▸ **TASK INSTRUCTIONS**: Once the images are set aside, write out the rest of the records exactly.

▸ **INFORMATION SHOWN**:
□ □ □ □ □ □ □
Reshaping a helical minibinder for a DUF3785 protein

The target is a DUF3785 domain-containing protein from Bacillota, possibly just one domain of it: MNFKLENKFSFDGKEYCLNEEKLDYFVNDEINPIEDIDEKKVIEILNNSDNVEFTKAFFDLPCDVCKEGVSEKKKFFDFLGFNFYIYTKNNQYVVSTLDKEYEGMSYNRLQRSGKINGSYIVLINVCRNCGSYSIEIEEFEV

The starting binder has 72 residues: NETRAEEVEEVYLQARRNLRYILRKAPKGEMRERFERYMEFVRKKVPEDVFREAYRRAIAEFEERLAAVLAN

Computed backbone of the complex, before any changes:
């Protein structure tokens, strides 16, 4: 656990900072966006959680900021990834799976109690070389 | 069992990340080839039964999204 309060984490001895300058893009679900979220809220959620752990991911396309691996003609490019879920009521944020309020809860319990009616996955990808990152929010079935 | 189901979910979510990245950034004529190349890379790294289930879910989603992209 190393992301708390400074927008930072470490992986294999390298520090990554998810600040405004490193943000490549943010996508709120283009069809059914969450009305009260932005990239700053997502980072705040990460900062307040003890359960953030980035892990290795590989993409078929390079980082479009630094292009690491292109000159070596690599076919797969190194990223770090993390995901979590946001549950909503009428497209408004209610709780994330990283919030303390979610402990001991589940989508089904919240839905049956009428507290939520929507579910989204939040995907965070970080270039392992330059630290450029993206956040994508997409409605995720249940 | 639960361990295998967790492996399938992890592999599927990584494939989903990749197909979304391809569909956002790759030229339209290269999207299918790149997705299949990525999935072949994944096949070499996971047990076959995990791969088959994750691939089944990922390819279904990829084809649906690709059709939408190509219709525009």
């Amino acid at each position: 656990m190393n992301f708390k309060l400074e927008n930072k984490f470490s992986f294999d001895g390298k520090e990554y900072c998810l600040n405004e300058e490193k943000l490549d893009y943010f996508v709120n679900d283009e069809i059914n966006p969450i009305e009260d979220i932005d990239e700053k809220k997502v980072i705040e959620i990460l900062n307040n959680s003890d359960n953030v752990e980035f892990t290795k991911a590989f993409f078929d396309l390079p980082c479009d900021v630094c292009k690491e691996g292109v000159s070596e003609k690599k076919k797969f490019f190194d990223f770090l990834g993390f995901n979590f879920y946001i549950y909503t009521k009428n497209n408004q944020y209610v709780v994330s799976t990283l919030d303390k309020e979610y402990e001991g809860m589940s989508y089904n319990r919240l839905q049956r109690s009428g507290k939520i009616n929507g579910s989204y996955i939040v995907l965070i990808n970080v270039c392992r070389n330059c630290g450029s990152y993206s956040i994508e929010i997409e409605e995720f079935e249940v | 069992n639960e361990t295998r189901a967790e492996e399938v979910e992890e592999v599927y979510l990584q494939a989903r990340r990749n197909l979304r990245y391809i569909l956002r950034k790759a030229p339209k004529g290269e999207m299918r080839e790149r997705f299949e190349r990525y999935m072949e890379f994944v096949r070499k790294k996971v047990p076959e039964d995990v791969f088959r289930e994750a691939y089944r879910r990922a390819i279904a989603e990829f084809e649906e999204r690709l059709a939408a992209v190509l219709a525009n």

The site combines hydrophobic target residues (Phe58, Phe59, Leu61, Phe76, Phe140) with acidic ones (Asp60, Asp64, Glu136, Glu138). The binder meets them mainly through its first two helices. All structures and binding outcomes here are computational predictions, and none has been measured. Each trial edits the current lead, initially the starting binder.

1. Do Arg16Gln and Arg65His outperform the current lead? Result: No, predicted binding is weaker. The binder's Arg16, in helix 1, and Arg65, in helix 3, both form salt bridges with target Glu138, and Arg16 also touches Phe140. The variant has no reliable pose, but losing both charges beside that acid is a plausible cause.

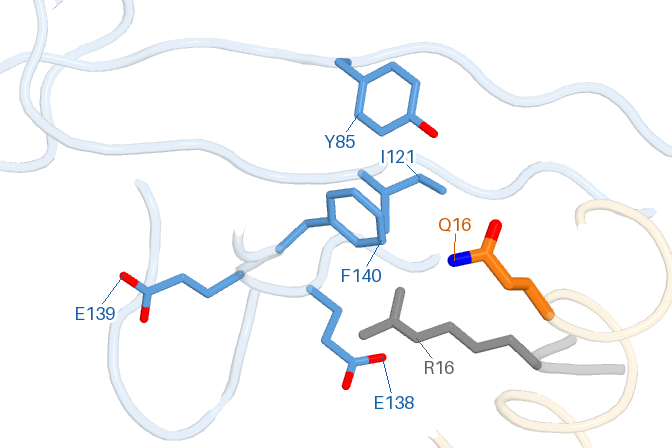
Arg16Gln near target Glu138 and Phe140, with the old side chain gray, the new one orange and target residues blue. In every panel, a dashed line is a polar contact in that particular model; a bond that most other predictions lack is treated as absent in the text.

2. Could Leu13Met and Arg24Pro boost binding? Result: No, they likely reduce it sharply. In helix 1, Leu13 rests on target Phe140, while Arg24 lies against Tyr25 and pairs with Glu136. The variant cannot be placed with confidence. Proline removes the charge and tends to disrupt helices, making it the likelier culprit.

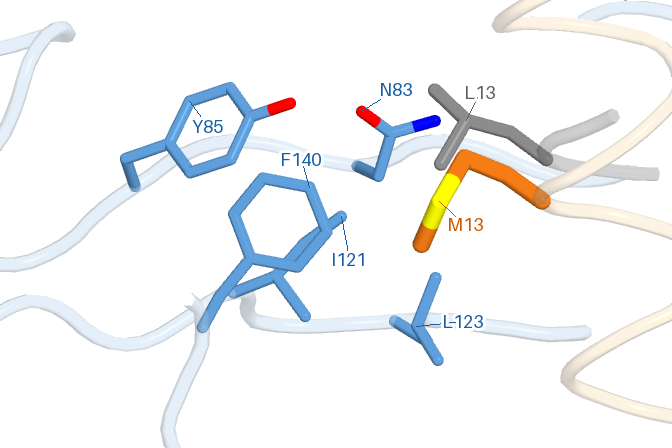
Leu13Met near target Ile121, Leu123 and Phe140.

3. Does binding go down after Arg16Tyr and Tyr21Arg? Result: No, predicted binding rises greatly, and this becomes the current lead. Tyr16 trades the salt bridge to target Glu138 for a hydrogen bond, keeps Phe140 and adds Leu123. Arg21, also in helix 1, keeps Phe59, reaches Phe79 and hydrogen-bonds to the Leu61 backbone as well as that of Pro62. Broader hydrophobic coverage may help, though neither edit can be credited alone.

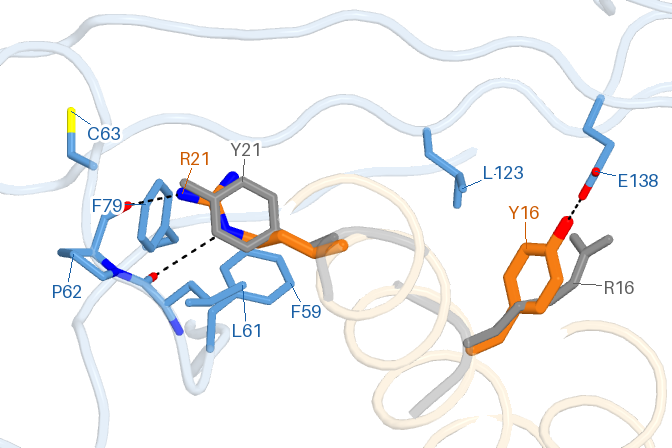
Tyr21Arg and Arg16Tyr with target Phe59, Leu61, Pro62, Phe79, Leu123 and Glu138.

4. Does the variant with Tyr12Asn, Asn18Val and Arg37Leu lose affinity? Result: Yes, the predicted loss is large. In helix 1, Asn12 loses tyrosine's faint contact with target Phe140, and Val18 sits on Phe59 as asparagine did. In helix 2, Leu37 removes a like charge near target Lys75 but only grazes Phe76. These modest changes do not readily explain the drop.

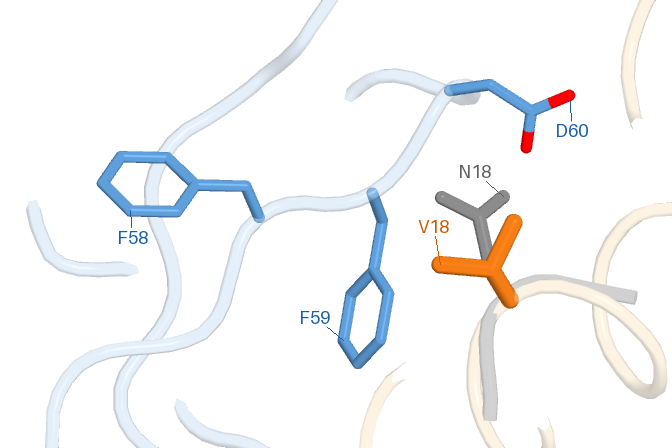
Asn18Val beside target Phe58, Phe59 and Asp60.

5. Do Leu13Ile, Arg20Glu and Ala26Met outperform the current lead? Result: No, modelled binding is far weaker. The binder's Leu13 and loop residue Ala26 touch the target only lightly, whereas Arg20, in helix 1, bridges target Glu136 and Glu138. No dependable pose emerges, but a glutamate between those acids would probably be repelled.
□ □ □ □ □ □ □
▸ **RESPONSE BELOW**:
Reshaping a helical minibinder for a DUF3785 protein

The target is a DUF3785 domain-containing protein from Bacillota, possibly just one domain of it: MNFKLENKFSFDGKEYCLNEEKLDYFVNDEINPIEDIDEKKVIEILNNSDNVEFTKAFFDLPCDVCKEGVSEKKKFFDFLGFNFYIYTKNNQYVVSTLDKEYEGMSYNRLQRSGKINGSYIVLINVCRNCGSYSIEIEEFEV

The starting binder has 72 residues: NETRAEEVEEVYLQARRNLRYILRKAPKGEMRERFERYMEFVRKKVPEDVFREAYRRAIAEFEERLAAVLAN

Computed backbone of the complex, before any changes:
């Protein structure tokens, strides 16, 4: 656990900072966006959680900021990834799976109690070389 | 069992990340080839039964999204 309060984490001895300058893009679900979220809220959620752990991911396309691996003609490019879920009521944020309020809860319990009616996955990808990152929010079935 | 189901979910979510990245950034004529190349890379790294289930879910989603992209 190393992301708390400074927008930072470490992986294999390298520090990554998810600040405004490193943000490549943010996508709120283009069809059914969450009305009260932005990239700053997502980072705040990460900062307040003890359960953030980035892990290795590989993409078929390079980082479009630094292009690491292109000159070596690599076919797969190194990223770090993390995901979590946001549950909503009428497209408004209610709780994330990283919030303390979610402990001991589940989508089904919240839905049956009428507290939520929507579910989204939040995907965070970080270039392992330059630290450029993206956040994508997409409605995720249940 | 639960361990295998967790492996399938992890592999599927990584494939989903990749197909979304391809569909956002790759030229339209290269999207299918790149997705299949990525999935072949994944096949070499996971047990076959995990791969088959994750691939089944990922390819279904990829084809649906690709059709939408190509219709525009």
């Amino acid at each position: 656990m190393n992301f708390k309060l400074e927008n930072k984490f470490s992986f294999d001895g390298k520090e990554y900072c998810l600040n405004e300058e490193k943000l490549d893009y943010f996508v709120n679900d283009e069809i059914n966006p969450i009305e009260d979220i932005d990239e700053k809220k997502v980072i705040e959620i990460l900062n307040n959680s003890d359960n953030v752990e980035f892990t290795k991911a590989f993409f078929d396309l390079p980082c479009d900021v630094c292009k690491e691996g292109v000159s070596e003609k690599k076919k797969f490019f190194d990223f770090l990834g993390f995901n979590f879920y946001i549950y909503t009521k009428n497209n408004q944020y209610v709780v994330s799976t990283l919030d303390k309020e979610y402990e001991g809860m589940s989508y089904n319990r919240l839905q049956r109690s009428g507290k939520i009616n929507g579910s989204y996955i939040v995907l965070i990808n970080v270039c392992r070389n330059c630290g450029s990152y993206s956040i994508e929010i997409e409605e995720f079935e249940v | 069992n639960e361990t295998r189901a967790e492996e399938v979910e992890e592999v599927y979510l990584q494939a989903r990340r990749n197909l979304r990245y391809i569909l956002r950034k790759a030229p339209k004529g290269e999207m299918r080839e790149r997705f299949e190349r990525y999935m072949e890379f994944v096949r070499k790294k996971v047990p076959e039964d995990v791969f088959r289930e994750a691939y089944r879910r990922a390819i279904a989603e990829f084809e649906e999204r690709l059709a939408a992209v190509l219709a525009n």

The site combines hydrophobic target residues (Phe58, Phe59, Leu61, Phe76, Phe140) with acidic ones (Asp60, Asp64, Glu136, Glu138). The binder meets them mainly through its first two helices. All structures and binding outcomes here are computational predictions, and none has been measured. Each trial edits the current lead, initially the starting binder.

1. Do Arg16Gln and Arg65His outperform the current lead? Result: No, predicted binding is weaker. The binder's Arg16, in helix 1, and Arg65, in helix 3, both form salt bridges with target Glu138, and Arg16 also touches Phe140. The variant has no reliable pose, but losing both charges beside that acid is a plausible cause.

Arg16Gln near target Glu138 and Phe140, with the old side chain gray, the new one orange and target residues blue. In every panel, a dashed line is a polar contact in that particular model; a bond that most other predictions lack is treated as absent in the text.

2. Could Leu13Met and Arg24Pro boost binding? Result: No, they likely reduce it sharply. In helix 1, Leu13 rests on target Phe140, while Arg24 lies against Tyr25 and pairs with Glu136. The variant cannot be placed with confidence. Proline removes the charge and tends to disrupt helices, making it the likelier culprit.

Leu13Met near target Ile121, Leu123 and Phe140.

3. Does binding go down after Arg16Tyr and Tyr21Arg? Result: No, predicted binding rises greatly, and this becomes the current lead. Tyr16 trades the salt bridge to target Glu138 for a hydrogen bond, keeps Phe140 and adds Leu123. Arg21, also in helix 1, keeps Phe59, reaches Phe79 and hydrogen-bonds to the Leu61 backbone as well as that of Pro62. Broader hydrophobic coverage may help, though neither edit can be credited alone.

Tyr21Arg and Arg16Tyr with target Phe59, Leu61, Pro62, Phe79, Leu123 and Glu138.

4. Does the variant with Tyr12Asn, Asn18Val and Arg37Leu lose affinity? Result: Yes, the predicted loss is large. In helix 1, Asn12 loses tyrosine's faint contact with target Phe140, and Val18 sits on Phe59 as asparagine did. In helix 2, Leu37 removes a like charge near target Lys75 but only grazes Phe76. These modest changes do not readily explain the drop.

Asn18Val beside target Phe58, Phe59 and Asp60.

5. Do Leu13Ile, Arg20Glu and Ala26Met outperform the current lead? Result: No, modelled binding is far weaker. The binder's Leu13 and loop residue Ala26 touch the target only lightly, whereas Arg20, in helix 1, bridges target Glu136 and Glu138. No dependable pose emerges, but a glutamate between those acids would probably be repelled.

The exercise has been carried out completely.